-- ASSIGNMENT --
Please reproduce the data below exactly, from the first line through the line containing "Predicted complex (target, then", and leave every later line out.

-- PROVIDED INFORMATION --
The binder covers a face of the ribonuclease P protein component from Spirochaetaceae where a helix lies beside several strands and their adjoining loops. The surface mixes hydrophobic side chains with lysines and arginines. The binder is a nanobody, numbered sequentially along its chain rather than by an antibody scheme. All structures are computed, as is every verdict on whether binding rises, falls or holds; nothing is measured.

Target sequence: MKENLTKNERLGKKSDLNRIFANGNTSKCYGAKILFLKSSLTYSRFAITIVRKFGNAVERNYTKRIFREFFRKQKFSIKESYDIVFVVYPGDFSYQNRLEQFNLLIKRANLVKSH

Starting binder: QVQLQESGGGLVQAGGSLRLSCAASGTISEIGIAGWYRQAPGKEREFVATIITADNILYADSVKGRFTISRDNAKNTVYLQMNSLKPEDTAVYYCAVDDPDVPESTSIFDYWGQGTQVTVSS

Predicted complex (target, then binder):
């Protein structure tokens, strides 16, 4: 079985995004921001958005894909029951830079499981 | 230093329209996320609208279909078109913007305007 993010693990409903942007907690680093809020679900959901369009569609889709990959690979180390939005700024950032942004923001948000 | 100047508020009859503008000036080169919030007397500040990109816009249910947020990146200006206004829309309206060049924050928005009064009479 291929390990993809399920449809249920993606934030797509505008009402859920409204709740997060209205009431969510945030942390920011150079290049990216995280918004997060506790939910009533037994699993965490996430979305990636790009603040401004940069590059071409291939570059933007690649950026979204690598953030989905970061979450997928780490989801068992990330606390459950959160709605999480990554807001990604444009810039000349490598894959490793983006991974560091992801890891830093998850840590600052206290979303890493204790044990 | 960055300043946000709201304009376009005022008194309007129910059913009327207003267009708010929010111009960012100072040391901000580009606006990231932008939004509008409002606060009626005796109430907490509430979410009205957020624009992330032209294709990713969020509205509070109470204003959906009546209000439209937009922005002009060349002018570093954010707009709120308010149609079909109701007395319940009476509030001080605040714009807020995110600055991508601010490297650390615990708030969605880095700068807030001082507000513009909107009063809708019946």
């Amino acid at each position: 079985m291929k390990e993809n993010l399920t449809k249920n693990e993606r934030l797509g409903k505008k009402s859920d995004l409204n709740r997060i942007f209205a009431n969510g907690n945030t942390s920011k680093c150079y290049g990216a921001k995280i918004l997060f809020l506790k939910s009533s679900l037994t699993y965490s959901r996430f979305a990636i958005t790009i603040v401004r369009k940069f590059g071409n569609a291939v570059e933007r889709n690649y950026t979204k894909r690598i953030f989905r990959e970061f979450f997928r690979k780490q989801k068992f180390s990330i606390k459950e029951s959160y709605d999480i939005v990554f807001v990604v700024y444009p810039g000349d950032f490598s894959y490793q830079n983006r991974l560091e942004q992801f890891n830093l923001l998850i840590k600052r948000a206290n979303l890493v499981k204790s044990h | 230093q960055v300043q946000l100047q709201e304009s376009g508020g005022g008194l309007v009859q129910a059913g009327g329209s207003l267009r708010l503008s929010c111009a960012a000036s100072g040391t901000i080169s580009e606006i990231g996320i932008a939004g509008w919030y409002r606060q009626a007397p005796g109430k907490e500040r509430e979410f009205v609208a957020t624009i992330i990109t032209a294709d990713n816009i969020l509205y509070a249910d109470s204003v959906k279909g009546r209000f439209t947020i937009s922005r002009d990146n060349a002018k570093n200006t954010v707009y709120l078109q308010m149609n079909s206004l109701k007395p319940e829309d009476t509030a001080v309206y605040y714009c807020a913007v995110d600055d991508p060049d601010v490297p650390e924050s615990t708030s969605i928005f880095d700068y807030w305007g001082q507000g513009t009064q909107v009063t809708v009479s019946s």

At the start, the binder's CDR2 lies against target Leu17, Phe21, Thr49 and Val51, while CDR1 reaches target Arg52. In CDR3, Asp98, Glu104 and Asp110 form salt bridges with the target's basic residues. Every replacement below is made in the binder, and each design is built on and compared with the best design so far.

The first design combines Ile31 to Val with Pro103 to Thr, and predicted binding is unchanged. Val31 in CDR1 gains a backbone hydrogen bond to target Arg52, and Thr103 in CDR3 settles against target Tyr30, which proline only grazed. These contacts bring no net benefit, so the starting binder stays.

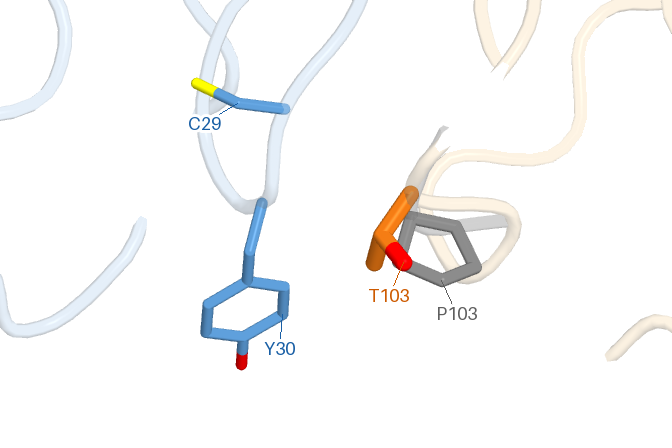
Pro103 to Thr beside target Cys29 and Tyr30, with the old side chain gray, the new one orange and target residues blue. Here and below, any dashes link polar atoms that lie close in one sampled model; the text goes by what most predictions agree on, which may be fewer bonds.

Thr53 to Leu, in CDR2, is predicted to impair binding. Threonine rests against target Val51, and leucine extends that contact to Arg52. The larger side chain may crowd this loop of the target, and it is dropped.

-- TASK ANSWER --
The binder covers a face of the ribonuclease P protein component from Spirochaetaceae where a helix lies beside several strands and their adjoining loops. The surface mixes hydrophobic side chains with lysines and arginines. The binder is a nanobody, numbered sequentially along its chain rather than by an antibody scheme. All structures are computed, as is every verdict on whether binding rises, falls or holds; nothing is measured.

Target sequence: MKENLTKNERLGKKSDLNRIFANGNTSKCYGAKILFLKSSLTYSRFAITIVRKFGNAVERNYTKRIFREFFRKQKFSIKESYDIVFVVYPGDFSYQNRLEQFNLLIKRANLVKSH

Starting binder: QVQLQESGGGLVQAGGSLRLSCAASGTISEIGIAGWYRQAPGKEREFVATIITADNILYADSVKGRFTISRDNAKNTVYLQMNSLKPEDTAVYYCAVDDPDVPESTSIFDYWGQGTQVTVSS

Predicted complex (target, then binder):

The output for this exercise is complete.